Mark Sherman reports on today’s U.S. Supreme Court Timbs v. Indiana ruling, which is a major victory for reigning in states that abuse civil asset forfeiture:
Tyson Timbs admitted he’d sold drugs, and he accepted his sentence without a fight. What he wouldn’t quietly accept was the police seizing and keeping the $40,000 Land Rover he’d had when arrested. On Wednesday, the Supreme Court sided with him unanimously in ruling the Constitution’s ban on excessive fines applies to the states as well as the federal government.
The decision, in an opinion written by Justice Ruth Bader Ginsburg, could help efforts to rein in police seizures of property from criminal suspects.

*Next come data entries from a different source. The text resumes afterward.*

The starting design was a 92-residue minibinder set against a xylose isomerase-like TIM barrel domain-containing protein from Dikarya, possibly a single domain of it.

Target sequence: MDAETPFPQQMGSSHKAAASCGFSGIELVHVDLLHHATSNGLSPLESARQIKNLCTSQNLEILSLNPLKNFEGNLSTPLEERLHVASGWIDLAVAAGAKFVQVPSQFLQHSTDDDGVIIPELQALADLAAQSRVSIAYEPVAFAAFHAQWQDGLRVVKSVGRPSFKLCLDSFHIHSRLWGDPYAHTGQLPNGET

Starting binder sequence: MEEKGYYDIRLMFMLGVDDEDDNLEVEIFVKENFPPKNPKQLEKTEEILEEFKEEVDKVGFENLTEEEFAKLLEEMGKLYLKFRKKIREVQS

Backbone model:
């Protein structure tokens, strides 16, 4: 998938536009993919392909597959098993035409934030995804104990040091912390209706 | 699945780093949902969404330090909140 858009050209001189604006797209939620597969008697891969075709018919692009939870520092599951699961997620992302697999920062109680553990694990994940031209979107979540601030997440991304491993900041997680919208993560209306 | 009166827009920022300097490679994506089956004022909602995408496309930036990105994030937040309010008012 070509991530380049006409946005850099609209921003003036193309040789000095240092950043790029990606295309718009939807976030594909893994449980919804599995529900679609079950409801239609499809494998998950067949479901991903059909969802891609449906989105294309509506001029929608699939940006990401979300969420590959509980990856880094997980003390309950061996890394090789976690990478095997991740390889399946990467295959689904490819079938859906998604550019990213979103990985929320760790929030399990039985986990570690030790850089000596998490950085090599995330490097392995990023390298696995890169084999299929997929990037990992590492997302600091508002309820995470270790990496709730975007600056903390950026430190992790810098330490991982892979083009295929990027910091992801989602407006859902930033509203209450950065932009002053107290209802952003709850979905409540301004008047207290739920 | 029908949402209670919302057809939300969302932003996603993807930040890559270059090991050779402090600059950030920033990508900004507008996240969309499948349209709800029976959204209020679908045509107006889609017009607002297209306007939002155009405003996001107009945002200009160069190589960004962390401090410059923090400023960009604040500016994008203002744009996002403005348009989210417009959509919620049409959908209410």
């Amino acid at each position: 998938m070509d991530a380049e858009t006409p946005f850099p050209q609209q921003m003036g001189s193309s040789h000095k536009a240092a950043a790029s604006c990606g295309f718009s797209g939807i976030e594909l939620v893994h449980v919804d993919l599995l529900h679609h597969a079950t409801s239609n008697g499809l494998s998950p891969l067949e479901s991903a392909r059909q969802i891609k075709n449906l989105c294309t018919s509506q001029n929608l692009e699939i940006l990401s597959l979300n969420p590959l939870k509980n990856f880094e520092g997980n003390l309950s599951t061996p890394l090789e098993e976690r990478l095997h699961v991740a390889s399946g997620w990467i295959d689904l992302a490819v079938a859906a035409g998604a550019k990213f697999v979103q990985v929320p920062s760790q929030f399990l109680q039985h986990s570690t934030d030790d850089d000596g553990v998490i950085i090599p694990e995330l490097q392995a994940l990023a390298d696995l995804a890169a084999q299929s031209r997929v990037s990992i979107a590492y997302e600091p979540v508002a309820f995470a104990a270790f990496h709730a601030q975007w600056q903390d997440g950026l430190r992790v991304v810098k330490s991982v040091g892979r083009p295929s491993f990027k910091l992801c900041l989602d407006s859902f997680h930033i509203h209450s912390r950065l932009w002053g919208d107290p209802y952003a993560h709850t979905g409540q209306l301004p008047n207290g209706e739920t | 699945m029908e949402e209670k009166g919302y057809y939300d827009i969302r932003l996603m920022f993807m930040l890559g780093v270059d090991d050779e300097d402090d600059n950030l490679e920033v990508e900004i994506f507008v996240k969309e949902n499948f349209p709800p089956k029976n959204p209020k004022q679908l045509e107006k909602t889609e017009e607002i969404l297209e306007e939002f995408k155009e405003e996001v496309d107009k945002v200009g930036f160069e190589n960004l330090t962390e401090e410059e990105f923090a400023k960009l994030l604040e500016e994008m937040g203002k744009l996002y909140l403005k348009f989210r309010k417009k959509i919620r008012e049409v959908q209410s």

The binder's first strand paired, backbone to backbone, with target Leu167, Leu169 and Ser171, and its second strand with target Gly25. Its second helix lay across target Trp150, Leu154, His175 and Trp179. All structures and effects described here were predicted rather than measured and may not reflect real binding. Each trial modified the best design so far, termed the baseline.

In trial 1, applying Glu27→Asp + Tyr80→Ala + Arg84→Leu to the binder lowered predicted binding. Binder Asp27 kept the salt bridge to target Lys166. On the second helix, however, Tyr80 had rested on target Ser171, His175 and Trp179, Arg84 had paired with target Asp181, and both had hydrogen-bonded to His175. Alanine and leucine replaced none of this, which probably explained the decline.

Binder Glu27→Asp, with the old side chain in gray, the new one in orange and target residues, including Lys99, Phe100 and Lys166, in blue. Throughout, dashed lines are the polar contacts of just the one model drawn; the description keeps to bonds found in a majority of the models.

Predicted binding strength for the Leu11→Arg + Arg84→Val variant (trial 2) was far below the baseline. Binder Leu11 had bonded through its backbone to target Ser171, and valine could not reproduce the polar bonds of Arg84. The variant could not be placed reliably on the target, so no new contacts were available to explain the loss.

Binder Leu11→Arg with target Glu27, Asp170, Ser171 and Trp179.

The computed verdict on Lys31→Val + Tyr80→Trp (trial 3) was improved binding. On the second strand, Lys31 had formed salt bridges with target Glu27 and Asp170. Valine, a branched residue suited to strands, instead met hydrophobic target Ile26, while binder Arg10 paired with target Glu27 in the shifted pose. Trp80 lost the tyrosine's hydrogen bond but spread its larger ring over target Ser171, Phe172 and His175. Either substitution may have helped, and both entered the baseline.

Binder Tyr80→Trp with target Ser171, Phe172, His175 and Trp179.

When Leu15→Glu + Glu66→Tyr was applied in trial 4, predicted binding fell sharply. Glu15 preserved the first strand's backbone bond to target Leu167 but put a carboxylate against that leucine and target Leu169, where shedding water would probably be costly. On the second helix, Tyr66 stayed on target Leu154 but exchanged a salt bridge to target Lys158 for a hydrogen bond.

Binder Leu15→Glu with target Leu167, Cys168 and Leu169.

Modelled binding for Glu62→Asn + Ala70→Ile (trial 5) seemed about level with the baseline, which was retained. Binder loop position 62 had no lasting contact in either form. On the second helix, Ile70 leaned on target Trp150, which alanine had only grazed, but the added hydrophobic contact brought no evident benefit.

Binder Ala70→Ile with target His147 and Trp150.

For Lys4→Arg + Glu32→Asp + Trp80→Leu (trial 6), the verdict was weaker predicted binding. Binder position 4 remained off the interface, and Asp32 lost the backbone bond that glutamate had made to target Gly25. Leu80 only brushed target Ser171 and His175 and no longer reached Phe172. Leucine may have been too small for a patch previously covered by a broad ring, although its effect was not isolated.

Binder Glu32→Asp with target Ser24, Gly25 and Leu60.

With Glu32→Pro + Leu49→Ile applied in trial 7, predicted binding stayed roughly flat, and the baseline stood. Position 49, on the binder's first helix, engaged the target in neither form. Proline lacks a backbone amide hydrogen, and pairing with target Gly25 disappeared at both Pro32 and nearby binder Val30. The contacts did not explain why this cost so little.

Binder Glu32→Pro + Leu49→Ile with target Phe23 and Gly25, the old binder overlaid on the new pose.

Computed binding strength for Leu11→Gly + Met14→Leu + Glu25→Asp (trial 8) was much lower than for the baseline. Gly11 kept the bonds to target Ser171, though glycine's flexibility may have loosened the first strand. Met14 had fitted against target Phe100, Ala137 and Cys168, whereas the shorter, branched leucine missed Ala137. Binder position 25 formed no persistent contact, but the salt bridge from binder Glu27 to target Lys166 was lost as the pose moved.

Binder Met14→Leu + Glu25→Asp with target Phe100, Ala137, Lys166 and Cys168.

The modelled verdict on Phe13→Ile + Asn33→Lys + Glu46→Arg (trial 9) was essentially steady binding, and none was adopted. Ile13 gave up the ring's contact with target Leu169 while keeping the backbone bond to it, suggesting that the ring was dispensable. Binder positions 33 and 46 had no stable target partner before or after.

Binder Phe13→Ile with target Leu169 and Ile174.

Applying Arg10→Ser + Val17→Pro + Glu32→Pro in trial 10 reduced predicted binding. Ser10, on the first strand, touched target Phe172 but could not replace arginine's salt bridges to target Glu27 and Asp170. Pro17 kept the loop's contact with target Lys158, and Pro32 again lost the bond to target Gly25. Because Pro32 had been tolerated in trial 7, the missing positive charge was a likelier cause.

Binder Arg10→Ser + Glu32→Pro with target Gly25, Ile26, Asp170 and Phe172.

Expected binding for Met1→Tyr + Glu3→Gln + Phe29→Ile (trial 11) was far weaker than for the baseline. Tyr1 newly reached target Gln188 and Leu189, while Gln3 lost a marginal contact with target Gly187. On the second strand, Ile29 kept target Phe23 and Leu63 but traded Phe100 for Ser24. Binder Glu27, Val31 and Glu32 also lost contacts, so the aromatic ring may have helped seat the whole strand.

Reading a summary of her opinion in the courtroom, Ginsburg noted that governments employ fines “out of accord with the penal goals of retribution and deterrence” because fines are a source of revenue. …
Timbs, of Marion, Indiana, was charged in 2013 with selling $400 worth of heroin. He pleaded guilty and was sentenced to a year of house arrest but faced no prison time. His biggest loss was the Land Rover he had bought with some of the life insurance money he received after his father died. Timbs still has to win one more round in court before he gets his vehicle back, but that seems to be a formality.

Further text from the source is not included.